● **TASK**
Among the entries below, find the lines holding "complex" and copy them.

● **DATA PROVIDED**
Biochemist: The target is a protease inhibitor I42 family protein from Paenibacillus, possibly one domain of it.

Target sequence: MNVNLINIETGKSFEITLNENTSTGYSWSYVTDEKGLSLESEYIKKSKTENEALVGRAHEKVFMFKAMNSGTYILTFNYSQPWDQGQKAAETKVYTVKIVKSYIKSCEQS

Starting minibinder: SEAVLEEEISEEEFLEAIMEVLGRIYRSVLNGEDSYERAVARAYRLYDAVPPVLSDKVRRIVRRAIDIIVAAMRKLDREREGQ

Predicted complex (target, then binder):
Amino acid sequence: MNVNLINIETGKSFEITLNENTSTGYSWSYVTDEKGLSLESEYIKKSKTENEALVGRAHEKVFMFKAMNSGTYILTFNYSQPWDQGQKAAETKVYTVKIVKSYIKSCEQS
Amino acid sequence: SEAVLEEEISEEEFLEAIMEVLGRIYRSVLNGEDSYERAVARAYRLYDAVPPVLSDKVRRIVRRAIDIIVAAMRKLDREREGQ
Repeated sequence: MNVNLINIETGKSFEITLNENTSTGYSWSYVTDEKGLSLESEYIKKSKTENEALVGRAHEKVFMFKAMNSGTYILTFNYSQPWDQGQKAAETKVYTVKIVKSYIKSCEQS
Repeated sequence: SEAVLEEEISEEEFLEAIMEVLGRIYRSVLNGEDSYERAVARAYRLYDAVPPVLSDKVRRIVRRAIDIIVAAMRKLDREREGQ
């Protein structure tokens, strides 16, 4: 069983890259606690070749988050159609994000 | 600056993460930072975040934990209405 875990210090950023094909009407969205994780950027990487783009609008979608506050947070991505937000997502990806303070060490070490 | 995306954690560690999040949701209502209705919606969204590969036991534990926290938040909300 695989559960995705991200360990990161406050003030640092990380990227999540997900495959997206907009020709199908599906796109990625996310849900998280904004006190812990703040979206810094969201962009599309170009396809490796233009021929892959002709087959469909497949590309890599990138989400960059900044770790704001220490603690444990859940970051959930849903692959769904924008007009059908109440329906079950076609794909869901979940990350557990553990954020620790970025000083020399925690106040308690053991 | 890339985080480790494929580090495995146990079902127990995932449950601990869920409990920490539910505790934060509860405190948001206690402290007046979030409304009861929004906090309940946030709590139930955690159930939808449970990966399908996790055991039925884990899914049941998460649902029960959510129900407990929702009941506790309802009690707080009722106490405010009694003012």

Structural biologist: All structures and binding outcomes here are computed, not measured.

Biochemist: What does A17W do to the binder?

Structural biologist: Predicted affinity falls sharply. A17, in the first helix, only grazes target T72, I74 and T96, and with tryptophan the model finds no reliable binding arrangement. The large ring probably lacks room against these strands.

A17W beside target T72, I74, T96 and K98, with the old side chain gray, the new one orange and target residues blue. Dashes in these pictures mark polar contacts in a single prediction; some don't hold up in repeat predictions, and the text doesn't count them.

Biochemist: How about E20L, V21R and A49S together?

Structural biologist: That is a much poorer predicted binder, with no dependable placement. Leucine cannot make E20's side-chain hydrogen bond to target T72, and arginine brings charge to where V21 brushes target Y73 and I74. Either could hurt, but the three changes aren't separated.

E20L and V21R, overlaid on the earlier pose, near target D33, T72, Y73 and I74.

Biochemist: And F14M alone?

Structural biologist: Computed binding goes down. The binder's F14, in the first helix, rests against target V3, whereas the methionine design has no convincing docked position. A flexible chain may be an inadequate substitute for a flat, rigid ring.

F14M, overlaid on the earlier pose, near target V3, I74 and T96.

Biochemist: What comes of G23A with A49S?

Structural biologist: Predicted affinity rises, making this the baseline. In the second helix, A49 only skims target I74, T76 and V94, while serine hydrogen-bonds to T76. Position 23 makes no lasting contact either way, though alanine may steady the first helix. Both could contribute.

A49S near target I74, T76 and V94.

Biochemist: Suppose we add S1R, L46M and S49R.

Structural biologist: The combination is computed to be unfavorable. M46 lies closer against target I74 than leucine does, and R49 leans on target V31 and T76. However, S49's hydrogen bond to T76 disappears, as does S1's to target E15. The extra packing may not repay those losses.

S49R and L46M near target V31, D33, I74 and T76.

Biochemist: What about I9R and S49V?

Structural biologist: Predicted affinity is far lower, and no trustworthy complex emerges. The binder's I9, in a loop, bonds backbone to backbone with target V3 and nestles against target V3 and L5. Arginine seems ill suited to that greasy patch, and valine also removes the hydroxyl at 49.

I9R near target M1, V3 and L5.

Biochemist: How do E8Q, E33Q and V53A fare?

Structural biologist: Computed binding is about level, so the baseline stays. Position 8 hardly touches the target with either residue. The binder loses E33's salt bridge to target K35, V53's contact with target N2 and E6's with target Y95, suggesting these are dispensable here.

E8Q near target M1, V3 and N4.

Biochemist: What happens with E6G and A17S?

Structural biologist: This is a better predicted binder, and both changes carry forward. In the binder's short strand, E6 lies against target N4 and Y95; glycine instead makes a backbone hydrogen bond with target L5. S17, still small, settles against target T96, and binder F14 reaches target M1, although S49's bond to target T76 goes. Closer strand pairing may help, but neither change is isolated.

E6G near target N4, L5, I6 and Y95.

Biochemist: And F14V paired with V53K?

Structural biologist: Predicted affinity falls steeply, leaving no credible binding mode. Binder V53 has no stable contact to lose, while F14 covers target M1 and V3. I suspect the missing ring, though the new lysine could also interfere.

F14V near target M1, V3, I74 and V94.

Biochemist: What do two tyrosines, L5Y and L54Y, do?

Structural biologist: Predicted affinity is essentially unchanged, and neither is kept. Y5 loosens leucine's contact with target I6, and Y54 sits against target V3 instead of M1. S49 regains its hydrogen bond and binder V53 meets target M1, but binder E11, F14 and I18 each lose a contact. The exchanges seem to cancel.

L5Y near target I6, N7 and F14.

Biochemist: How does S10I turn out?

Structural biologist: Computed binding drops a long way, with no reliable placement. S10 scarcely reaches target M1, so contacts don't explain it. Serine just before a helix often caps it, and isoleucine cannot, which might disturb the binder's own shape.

● **WRITTEN SOLUTION**
Predicted complex (target, then binder):
Structural biologist: Predicted affinity is far lower, and no trustworthy complex emerges. The binder's I9, in a loop, bonds backbone to backbone with target V3 and nestles against target V3 and L5. Arginine seems ill suited to that greasy patch, and valine also removes the hydroxyl at 49.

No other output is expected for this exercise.